Guest and customer injuries
Whether the farm hosts guests and customers, agritourism events, u-picks, farm stand sales, CSA pick-ups, or just a party, if someone were to get injured the farm could be on the hook. The farm could also be on the hook for injuries at off-site locations, such as a CSA drop site. Insurance coverage is a crucial risk management strategy for injuries. No matter how safe a farm is, any farm can be called into court to defend themselves. Insurance policies generally provide an attorney to defend the farm’s safety and compensate the injured person for his or her injury. Standard farm property and liability policies provide coverage for injuries to farm guests and customers. However, any off- farm or special activities such as events, processing, u-pick, and CSA drop sites, among others, may need individual endorsements, event riders, or separate policy lines.
Retail & Wholesale Sales
Farms selling to grocery stores and wholesale distributors may wish (or be required by the buyer) to carry a commercial general liability insurance policy. Commercial insurance extends the farm’s liability coverage to a broader set of circumstances including off-farm sales and coverage for things like indemnification and recall costs, to name a few possibilities. Some commercial policies provide some product liability coverage so any farmer with significant sales may want to explore this option.
Worker Injuries Farming is dangerous and worker injuries can and do happen no matter what precautions are taken. The most risk adverse approach is to carry workers’ compensation or other insurance to cover injuries for ALL of the farm’s workers—
including employees, interns, and volunteers- whether required by law or not. If a farm does not carry workers’ compensation, the farm should explore other options as injured workers (or their health insurance companies) may sue the farm. A commercial policy may offer coverage for part-time and seasonal workers. For year-round employees, finding coverage other than workers’ compensation may be very difficult.
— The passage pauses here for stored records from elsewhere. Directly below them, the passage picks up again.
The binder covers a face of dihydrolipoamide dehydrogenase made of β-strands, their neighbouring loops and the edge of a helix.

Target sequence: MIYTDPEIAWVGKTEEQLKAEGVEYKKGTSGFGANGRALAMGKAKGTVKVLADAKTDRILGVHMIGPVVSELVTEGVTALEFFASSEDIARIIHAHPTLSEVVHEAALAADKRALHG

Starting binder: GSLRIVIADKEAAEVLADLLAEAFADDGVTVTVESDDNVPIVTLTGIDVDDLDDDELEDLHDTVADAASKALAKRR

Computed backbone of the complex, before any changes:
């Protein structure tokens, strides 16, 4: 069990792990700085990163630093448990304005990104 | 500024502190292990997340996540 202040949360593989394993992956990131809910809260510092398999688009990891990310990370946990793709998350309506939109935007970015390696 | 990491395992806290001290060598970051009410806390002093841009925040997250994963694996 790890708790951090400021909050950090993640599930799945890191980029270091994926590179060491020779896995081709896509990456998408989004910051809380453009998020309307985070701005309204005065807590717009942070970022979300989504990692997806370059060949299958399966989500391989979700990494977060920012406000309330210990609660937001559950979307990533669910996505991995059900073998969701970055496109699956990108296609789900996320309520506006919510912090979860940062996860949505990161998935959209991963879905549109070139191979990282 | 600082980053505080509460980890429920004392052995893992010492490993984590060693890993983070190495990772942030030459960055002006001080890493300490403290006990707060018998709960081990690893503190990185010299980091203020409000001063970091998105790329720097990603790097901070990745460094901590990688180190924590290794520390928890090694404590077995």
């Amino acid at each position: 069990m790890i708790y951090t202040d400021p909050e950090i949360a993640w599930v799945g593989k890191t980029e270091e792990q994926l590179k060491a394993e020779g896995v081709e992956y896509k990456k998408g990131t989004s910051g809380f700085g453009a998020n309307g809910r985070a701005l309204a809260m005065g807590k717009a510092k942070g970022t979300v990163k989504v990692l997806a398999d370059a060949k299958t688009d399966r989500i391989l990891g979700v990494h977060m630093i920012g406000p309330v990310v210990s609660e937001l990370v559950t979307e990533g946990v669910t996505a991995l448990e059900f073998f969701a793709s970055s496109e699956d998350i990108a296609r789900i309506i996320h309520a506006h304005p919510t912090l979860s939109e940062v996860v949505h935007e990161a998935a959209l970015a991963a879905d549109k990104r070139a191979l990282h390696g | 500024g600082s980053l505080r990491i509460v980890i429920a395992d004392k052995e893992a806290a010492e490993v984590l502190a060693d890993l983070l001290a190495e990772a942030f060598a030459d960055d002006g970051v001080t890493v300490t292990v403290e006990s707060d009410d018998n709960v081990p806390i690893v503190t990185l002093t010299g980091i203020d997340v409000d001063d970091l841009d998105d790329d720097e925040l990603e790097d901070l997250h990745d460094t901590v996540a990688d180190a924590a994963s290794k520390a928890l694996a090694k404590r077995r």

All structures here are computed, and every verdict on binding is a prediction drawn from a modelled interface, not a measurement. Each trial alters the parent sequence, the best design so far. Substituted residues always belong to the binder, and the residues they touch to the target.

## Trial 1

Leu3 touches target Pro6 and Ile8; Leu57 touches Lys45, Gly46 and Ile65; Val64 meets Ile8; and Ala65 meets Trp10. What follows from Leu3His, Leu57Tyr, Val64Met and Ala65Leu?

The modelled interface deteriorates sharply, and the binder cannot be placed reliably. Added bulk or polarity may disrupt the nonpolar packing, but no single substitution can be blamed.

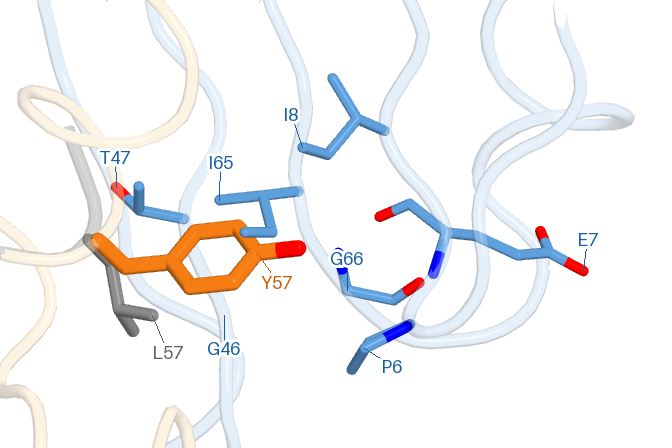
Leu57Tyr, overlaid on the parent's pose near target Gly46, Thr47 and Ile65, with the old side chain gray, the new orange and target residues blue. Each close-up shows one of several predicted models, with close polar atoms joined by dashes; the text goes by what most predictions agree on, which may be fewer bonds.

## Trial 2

Crop & livestock insurance: Crop and livestock insurance covers the farm from significant loss caused by a natural disaster. Diversified farms traditionally have had limited options, but the Whole Farm Revenue Protection (WFRP) policy, now provides revenue coverage for diverse crop and livestock production.The WFRP policy covers a wide variety of naturally caused losses such as hail, disease, or flooding. The Micro-Whole Farm Revenue Program (Micro-WFRP) provides a similar insurance but for farms that have a much smaller annual profit. Multi-Peril Crop Insurance (MPCI) policies are available for selected commodities and regions, and provide coverage on an average market price basis. The Noninsured Crop Disaster Assistance Program (NAP) provides limited coverage for crops not otherwise insured through the Farm Service Agency (FSA).
How much coverage should I pay for?
Insurance policies have monetary limits; rare is the policy that will cover the full extent of the damage, no matter how great. These limits come in different forms. Specific covered items such as equipment and buildings may have limits on their replacement value.
Liability coverage for injuries and such will have total liability limits. Umbrella policies might be available to raise or distribute policy limits, but a limit remains. Generally, the more coverage the more expensive the premiums. Unfortunately, there’s no cut and dry equation for determining exactly how much insurance to get. A good starting point is to ask yourself the following questions:
• If a particular item was damaged, how what repair or replacement value would the farm business need to stay afloat?
• How high is the risk that such an incident or damage will occur?
• How devastating might a particular risk be if it materialized?
• Are buyers, partners, or other entities expecting a specific level of coverage?
• How much can the farm reasonably afford for insurance risk protection?
Consider more coverage for those items or aspects of your farm business where your discomfort with the risk is highest. The goal is to strike the right balance of not paying too much in premiums but paying enough to be sure that adequate coverage is available
if and when you need to file a claim.
Contract agreements can provide:
More stable revenue streams and identification of the best times to diversify your operation;
Avoidance of unanticipated financial fines or shut-downs;
Clear agreements with your buyers and employees.